EXERCISE DIRECTIONS: An exact, line-by-line copy is needed, beginning at the line with "Y97R and Y33V" and ending at the last line of the listing below.

TASK DATA:
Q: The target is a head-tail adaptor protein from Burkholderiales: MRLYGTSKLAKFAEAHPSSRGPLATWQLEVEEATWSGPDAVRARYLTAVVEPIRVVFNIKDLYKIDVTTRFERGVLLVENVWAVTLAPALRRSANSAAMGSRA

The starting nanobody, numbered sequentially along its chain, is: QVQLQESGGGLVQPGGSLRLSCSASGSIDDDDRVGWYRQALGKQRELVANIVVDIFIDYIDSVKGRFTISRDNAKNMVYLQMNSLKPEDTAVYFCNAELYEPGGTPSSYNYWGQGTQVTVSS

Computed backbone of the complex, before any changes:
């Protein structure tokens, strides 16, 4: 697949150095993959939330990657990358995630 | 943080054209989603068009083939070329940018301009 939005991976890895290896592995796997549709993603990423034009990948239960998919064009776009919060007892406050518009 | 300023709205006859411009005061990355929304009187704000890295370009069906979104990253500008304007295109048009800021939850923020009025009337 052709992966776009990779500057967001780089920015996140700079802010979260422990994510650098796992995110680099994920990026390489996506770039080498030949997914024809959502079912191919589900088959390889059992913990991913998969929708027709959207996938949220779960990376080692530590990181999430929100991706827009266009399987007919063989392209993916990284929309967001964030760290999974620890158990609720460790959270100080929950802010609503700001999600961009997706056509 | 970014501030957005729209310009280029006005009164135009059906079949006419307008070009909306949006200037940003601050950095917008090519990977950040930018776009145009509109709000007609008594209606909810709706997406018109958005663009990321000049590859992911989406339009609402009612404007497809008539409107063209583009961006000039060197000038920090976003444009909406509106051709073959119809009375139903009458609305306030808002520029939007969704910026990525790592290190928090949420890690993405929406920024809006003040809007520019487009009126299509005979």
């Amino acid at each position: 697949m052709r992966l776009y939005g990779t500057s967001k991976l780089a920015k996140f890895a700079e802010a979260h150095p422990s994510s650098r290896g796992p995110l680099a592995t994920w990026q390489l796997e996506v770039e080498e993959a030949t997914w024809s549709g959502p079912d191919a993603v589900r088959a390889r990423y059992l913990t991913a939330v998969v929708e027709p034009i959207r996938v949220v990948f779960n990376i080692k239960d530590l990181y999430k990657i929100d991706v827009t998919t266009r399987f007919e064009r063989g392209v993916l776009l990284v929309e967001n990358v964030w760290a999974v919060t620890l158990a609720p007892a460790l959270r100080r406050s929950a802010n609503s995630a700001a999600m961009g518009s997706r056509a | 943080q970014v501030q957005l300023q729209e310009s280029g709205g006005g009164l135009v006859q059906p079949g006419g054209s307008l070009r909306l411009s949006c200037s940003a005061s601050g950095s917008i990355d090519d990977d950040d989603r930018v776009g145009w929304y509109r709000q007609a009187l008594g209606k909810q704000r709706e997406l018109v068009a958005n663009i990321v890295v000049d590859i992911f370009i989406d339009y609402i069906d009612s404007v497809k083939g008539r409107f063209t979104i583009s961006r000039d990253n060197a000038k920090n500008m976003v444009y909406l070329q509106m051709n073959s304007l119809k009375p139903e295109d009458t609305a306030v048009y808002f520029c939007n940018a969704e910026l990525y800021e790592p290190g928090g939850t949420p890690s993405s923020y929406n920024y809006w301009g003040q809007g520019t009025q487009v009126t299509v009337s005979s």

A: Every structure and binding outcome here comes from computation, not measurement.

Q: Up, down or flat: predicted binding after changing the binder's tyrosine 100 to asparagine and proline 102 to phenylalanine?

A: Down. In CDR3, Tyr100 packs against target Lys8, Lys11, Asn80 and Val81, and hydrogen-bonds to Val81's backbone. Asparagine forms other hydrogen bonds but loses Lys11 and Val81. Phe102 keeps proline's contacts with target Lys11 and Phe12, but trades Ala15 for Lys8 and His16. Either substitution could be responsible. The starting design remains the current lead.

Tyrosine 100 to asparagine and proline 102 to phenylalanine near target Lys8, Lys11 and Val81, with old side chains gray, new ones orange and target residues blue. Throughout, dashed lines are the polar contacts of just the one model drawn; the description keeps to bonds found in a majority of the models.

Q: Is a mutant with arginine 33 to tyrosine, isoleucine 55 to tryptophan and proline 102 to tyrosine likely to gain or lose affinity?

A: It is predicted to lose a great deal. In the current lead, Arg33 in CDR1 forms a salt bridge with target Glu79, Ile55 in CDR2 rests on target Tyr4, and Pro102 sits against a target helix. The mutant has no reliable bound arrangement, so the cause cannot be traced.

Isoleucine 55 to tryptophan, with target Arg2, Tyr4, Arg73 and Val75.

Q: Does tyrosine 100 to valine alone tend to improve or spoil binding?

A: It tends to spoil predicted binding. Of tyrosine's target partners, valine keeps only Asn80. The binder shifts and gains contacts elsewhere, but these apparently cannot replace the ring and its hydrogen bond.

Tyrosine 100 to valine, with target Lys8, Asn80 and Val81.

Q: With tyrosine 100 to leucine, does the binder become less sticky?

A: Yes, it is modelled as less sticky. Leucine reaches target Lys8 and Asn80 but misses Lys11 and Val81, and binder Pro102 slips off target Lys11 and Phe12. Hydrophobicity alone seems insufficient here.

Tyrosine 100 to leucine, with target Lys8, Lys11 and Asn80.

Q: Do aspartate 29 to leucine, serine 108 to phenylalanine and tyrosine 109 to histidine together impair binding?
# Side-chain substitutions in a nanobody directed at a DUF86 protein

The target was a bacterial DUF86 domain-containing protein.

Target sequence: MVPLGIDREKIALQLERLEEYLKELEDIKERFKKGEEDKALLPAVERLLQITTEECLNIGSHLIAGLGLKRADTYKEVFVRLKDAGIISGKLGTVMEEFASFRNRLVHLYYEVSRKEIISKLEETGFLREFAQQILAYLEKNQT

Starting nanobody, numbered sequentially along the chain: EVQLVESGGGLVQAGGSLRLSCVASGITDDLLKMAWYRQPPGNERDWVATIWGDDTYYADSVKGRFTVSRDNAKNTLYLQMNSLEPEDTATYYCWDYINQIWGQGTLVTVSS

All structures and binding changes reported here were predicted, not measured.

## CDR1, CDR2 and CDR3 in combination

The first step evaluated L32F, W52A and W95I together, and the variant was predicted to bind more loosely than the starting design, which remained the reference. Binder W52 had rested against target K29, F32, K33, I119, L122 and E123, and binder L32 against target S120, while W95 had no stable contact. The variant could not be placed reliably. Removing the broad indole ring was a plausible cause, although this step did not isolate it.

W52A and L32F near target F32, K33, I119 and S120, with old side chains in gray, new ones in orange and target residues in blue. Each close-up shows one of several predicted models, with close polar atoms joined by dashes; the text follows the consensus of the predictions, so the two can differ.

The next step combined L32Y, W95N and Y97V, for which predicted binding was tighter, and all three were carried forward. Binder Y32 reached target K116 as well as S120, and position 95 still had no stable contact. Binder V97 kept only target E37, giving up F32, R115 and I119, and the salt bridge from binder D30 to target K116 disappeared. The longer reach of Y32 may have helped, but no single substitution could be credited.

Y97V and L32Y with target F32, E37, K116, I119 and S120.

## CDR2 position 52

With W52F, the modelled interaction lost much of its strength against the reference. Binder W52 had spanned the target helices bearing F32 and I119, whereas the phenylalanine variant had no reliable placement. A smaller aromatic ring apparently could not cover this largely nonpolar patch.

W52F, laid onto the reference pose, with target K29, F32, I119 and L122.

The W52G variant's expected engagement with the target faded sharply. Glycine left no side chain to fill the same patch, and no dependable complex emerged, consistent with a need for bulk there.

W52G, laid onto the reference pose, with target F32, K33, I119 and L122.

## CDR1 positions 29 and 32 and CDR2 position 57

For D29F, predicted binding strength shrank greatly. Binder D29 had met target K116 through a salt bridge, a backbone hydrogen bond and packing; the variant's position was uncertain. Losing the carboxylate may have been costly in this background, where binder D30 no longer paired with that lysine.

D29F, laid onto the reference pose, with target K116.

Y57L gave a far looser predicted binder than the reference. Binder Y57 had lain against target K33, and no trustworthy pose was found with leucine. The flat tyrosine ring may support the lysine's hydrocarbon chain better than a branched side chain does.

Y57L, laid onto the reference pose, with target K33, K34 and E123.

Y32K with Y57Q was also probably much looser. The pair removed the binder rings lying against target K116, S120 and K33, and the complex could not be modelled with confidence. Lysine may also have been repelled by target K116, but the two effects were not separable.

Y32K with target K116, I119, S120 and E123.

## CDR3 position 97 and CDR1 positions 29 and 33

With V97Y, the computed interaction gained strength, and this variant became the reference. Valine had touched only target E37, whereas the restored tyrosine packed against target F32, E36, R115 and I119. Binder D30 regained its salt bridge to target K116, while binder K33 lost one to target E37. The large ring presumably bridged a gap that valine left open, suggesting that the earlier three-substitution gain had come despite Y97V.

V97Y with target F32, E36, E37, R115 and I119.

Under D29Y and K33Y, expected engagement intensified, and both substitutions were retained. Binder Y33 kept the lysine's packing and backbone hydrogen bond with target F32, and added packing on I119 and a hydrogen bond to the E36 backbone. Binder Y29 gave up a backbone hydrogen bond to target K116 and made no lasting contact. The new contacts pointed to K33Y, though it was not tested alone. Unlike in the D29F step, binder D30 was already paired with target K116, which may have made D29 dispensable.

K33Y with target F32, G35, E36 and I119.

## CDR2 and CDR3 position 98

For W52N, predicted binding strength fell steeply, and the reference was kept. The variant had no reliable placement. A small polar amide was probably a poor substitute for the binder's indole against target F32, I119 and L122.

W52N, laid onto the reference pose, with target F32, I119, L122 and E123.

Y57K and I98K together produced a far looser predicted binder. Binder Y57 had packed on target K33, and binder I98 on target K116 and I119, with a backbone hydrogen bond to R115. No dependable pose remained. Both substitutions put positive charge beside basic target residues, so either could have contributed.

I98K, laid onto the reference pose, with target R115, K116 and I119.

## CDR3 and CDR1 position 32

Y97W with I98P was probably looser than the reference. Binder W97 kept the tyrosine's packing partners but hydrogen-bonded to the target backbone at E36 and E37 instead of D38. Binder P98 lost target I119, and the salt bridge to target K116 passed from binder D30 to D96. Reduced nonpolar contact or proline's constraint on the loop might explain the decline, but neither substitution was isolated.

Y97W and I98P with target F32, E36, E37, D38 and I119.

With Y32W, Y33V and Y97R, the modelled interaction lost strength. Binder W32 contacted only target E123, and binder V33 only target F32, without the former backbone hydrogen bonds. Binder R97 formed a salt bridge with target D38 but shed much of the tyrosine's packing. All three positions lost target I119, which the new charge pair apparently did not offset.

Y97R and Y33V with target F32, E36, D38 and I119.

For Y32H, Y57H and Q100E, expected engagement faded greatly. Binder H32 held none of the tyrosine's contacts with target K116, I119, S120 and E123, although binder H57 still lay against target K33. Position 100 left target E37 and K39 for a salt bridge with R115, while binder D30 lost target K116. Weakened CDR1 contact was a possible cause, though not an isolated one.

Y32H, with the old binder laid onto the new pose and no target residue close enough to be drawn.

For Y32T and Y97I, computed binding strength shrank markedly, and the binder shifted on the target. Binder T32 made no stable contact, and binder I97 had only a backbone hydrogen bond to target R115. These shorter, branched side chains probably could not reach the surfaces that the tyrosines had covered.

PROBLEM SOLUTION:
Y97R and Y33V with target F32, E36, D38 and I119.

For Y32H, Y57H and Q100E, expected engagement faded greatly. Binder H32 held none of the tyrosine's contacts with target K116, I119, S120 and E123, although binder H57 still lay against target K33. Position 100 left target E37 and K39 for a salt bridge with R115, while binder D30 lost target K116. Weakened CDR1 contact was a possible cause, though not an isolated one.

Y32H, with the old binder laid onto the new pose and no target residue close enough to be drawn.

For Y32T and Y97I, computed binding strength shrank markedly, and the binder shifted on the target. Binder T32 made no stable contact, and binder I97 had only a backbone hydrogen bond to target R115. These shorter, branched side chains probably could not reach the surfaces that the tyrosines had covered.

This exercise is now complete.